At Ludwigslust Palace on 20 October 1849, he married Duchess Luise Marie Helene of Mecklenburg-Schwerin (1824–1859), a daughter of Paul Frederick, Grand Duke of Mecklenburg-Schwerin and Princess Alexandrine of Prussia (a younger daughter of King Frederick William III of Prussia and Duchess Louise of Mecklenburg-Strelitz). Among her siblings were Frederick Francis II, Grand Duke of Mecklenburg-Schwerin and Duke William of Mecklenburg-Schwerin (who married their cousin, Princess Alexandrine of Prussia, daughter of Prince Albert of Prussia). Before her death on 9 March 1859 in Venice after a short illness, they were the parents of:

- Princess Alexandra Maria of Windisch-Graetz (1850–1933), who married Count Rudolf Ladislaus von Khevenhüller-Metsch, the youngest son of Richard, 5th Prince of Khevenhüller-Metsch and Countess Antonia Maria Lichnowsky (a daughter of Prince Eduárd Lichnowsky).
- Princess Olga Marie Friederike Franziska of Windisch-Graetz (1853–1934), who married Andreas Mocenigo
- Prince Hugo Weriand Alexander Wilhelm Alfred of Windisch-Graetz (1854–1920), who married Princess Christiane von Auersperg, a daughter of Prince Vincenz von Auersperg (a grandson of Prince Wilhelm I of Auersperg) and Wilhelmine von Colloredo-Mannsfeld, in 1885.
- Princess Marie Gabrielle Ernestine Alexandra of Windisch-Graetz (1856–1929), who married her first cousin, Duke Paul Frederick of Mecklenburg, the second son of Frederick Francis II, Grand Duke of Mecklenburg-Schwerin, and Princess Augusta Reuss of Köstritz.

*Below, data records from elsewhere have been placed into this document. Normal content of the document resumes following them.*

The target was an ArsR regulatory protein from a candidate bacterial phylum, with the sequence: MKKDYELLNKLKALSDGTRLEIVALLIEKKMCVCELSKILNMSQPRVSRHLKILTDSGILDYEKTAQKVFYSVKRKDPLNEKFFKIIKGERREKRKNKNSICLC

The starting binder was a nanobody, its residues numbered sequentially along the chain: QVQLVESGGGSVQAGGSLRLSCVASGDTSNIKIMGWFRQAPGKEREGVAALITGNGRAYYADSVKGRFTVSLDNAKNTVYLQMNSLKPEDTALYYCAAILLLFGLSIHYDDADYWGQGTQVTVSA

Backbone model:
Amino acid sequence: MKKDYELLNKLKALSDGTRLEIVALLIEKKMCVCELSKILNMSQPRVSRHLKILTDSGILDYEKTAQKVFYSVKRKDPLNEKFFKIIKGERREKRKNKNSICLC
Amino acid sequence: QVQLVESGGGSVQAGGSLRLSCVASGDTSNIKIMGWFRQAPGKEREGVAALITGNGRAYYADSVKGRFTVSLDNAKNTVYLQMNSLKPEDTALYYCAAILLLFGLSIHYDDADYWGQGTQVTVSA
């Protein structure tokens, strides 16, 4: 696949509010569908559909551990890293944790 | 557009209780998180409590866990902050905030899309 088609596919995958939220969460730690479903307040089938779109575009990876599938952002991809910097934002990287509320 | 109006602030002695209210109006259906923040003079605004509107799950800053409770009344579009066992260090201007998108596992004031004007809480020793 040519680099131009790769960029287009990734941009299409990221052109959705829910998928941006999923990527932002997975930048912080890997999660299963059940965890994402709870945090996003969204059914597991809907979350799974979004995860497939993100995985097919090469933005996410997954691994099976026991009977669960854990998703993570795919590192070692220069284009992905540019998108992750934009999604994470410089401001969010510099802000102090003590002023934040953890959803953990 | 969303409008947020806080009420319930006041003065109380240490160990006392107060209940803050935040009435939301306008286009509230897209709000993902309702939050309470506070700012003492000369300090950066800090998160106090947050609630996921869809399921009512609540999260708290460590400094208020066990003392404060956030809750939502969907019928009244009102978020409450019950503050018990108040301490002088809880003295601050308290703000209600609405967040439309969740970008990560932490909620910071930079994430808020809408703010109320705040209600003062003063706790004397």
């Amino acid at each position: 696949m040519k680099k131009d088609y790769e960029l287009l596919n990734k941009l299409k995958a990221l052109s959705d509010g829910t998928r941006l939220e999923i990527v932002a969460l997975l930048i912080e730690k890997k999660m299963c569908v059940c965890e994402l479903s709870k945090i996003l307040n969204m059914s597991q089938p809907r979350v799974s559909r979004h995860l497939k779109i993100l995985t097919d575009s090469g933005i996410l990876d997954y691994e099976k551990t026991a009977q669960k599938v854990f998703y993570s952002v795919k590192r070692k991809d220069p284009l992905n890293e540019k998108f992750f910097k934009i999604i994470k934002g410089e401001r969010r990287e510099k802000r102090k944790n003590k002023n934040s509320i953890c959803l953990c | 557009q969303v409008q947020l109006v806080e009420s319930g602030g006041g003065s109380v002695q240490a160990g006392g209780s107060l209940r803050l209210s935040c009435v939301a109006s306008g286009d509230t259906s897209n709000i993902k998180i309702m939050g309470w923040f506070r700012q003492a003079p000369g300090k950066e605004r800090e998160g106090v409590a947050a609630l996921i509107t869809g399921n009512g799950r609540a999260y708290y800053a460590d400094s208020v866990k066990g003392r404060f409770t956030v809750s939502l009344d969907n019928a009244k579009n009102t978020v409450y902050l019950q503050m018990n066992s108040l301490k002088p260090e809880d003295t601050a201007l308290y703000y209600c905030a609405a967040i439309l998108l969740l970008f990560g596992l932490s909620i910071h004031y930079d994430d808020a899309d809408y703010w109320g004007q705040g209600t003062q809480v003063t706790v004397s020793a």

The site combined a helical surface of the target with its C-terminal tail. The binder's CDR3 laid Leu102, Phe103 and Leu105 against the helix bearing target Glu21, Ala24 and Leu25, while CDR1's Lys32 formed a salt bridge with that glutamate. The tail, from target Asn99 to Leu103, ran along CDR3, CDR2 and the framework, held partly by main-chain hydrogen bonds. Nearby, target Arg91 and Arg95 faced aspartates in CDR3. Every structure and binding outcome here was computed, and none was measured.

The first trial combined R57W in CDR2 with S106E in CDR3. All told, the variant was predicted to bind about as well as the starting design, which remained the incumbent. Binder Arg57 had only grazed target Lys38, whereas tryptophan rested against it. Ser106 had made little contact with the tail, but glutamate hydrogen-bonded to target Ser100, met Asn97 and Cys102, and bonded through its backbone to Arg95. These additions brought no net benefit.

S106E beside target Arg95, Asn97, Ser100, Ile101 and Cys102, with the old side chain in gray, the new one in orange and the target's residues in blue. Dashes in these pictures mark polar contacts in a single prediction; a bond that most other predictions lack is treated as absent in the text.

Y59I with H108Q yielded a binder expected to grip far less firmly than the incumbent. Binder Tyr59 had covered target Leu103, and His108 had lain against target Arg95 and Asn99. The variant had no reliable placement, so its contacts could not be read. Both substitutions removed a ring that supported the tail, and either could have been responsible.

After his wife died in 1859 and was buried at Wagensberg Castle (now Bogenšperk in Litija, Slovenia), he married Princess Matylda Christina Radziwill (1836–1918), the daughter of Prince Wilhelm Radziwiłł, 14th Duke of Nieśwież (eldest son of Prince Antoni Radziwiłł), and Countess Mathilde Christina von Clary und Aldringen (a daughter of Carl Joseph, 3rd Prince of Clary-Aldringen), at Teplitz on 9 October 1867. Together, they had three more children:

- Prince Ernst Wilhelm of Windisch-Graetz (1872–1897), who died unmarried.
- Princess Aloisia "Luise" Maria Mathilde of Windisch-Graetz (1874–1888), who died young.
- Princess Elisabeth Maria Mathilde of Windisch-Graetz (1876–1884), who died young.

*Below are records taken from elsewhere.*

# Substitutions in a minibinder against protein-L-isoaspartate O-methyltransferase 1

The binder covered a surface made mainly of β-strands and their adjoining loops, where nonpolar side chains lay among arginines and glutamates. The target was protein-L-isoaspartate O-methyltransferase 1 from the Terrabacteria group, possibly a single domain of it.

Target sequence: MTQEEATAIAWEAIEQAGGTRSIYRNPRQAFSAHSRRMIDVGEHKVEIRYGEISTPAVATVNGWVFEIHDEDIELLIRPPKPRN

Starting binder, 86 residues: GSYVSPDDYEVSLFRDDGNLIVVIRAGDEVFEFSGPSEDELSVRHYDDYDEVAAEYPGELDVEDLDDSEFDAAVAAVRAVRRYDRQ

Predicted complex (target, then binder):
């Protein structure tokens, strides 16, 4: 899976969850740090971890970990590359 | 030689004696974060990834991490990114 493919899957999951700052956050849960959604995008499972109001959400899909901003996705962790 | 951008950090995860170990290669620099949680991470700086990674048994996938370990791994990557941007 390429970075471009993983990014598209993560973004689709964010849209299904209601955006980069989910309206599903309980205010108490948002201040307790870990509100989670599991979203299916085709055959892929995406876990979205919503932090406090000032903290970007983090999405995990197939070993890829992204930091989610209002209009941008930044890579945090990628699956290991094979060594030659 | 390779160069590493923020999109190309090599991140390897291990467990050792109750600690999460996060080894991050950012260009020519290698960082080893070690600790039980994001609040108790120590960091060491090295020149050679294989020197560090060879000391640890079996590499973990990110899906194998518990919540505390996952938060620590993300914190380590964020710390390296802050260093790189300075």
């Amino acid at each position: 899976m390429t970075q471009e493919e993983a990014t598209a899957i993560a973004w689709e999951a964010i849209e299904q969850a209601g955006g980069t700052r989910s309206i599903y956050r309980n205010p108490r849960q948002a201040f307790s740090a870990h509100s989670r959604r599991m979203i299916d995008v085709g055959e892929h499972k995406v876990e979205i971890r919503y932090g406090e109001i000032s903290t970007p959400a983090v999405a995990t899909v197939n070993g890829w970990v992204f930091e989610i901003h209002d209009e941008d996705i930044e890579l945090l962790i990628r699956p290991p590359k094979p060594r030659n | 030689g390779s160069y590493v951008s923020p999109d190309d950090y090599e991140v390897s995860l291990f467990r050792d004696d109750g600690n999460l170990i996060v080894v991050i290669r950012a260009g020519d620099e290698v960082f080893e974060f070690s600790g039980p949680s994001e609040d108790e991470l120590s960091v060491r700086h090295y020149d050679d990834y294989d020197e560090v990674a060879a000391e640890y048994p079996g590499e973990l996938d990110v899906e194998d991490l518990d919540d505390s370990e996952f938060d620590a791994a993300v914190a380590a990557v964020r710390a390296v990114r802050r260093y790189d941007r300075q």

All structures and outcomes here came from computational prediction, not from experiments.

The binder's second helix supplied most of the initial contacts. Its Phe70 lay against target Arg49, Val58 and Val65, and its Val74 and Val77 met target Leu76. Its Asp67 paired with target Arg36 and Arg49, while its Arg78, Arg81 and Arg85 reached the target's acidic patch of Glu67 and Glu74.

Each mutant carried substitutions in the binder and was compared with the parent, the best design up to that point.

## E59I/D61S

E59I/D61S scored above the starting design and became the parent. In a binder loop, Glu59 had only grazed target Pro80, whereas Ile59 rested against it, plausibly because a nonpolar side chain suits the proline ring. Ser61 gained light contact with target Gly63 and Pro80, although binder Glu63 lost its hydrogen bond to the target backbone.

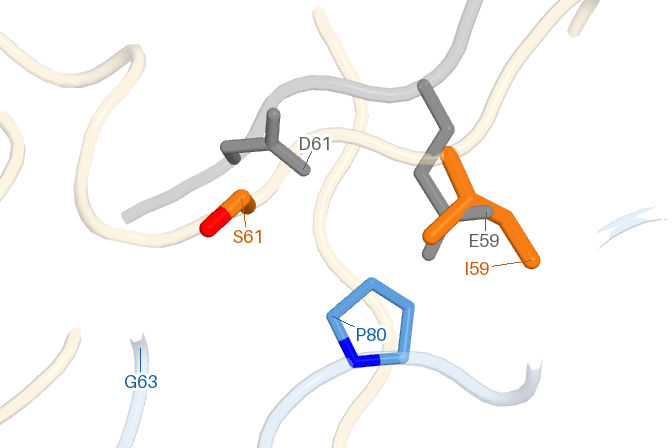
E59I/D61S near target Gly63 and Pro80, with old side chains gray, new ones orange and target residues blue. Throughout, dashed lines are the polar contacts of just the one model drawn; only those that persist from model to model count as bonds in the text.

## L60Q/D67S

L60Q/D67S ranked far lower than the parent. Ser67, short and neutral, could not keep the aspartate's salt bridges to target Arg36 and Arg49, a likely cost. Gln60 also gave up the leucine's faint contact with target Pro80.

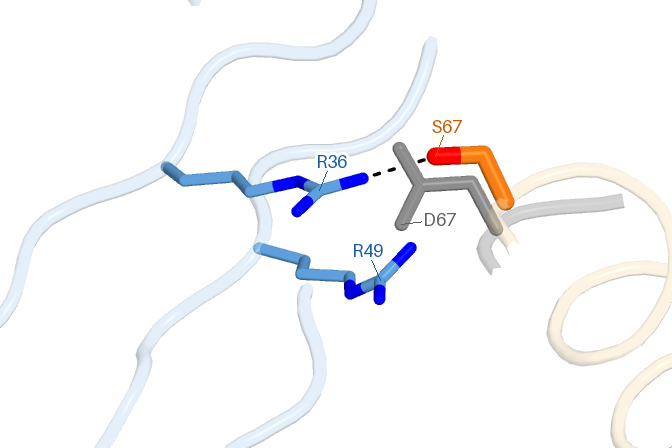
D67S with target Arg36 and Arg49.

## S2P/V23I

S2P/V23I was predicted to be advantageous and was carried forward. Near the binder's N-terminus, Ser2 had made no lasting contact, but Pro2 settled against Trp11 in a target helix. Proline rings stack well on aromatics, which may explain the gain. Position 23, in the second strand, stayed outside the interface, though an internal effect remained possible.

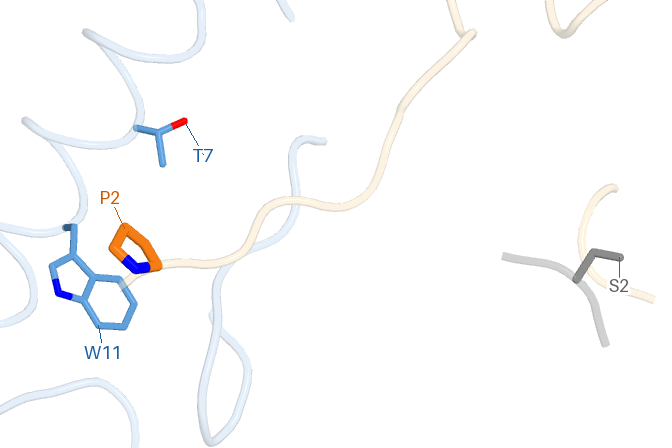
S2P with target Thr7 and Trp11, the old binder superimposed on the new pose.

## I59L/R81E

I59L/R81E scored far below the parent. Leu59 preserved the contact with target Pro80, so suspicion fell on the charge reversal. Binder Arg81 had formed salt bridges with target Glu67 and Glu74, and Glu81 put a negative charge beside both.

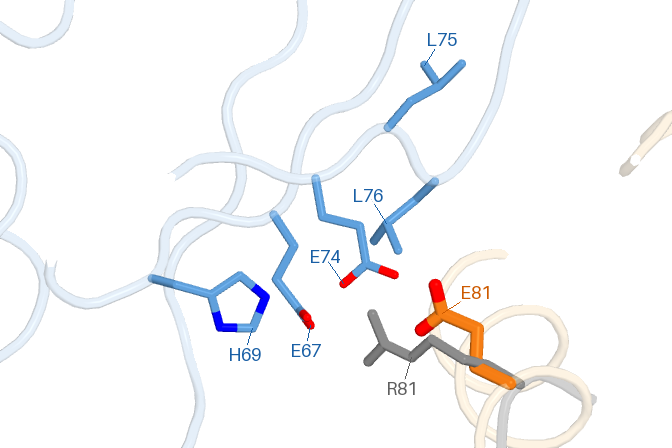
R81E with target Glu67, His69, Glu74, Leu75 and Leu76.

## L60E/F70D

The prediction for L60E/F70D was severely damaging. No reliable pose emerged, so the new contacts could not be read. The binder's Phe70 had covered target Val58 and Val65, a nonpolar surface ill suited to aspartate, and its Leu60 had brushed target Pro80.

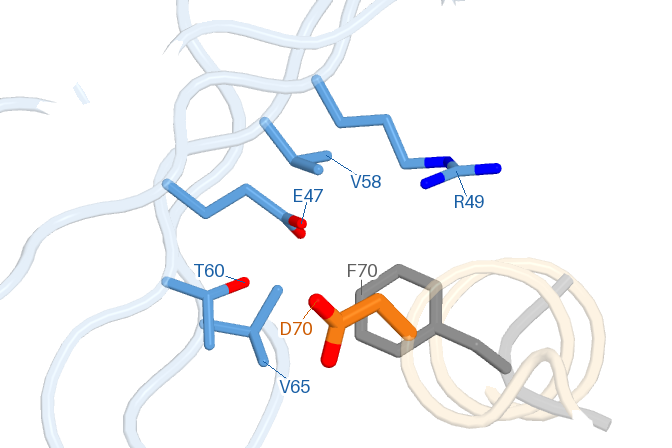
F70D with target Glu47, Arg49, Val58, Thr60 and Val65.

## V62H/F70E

The Prince died at Haasberg Castle in Planina (today part of Slovenia) on 15 May 1920. He was succeeded by his eldest son, Prince Hugo Weriand.

===Descendants===
Through his son Hugo Weriand, he was a grandfather of Princess Marie Luise Christiane Alexandrine (who married Count Giovanni Ceschi a Santa Croce); Prince Hugo Vinzenz Alexander Maria (who married Princess Leontina of Fürstenberg, a daughter of Maximilian Egon II, Prince of Fürstenberg); Princess Elisabeth Mathilde (who married Leone Rosa); Prince Alfred Veriand (who married Princess Marie of Hohenlohe-Langenburg); Prince Eduard Vincenz Heinrich (who married Alix of Isenburg-Büdingen); Princess Olga Maria Paula Josefa (who married Baron Andreas von Morsey genannt Picard and, after their divorce, Count Hubertus Maria von Ledebur-Wicheln); Princess Maria Wilhelmine Albertina Josepha (who married Baron Leonidas Andreas Economo di San Serff); Prince Franz Josef Niklas (who married Desiree von Wagner-Latour Edle von Thurmburg); Princess Marie Gabriele Valentine (who married Prince Hans of Hohenlohe-Schillingsfürst, a son of Prince Viktor II of Hohenlohe-Schillingsfürst, 2nd Duke von Ratibor and Countess Marie Breuner-Enckevoirt); Prince Gottlieb Engelbert Maria Anton (who died unmarried); and Princess Marie Antoinette (who married Count Girolamo di Bosdari).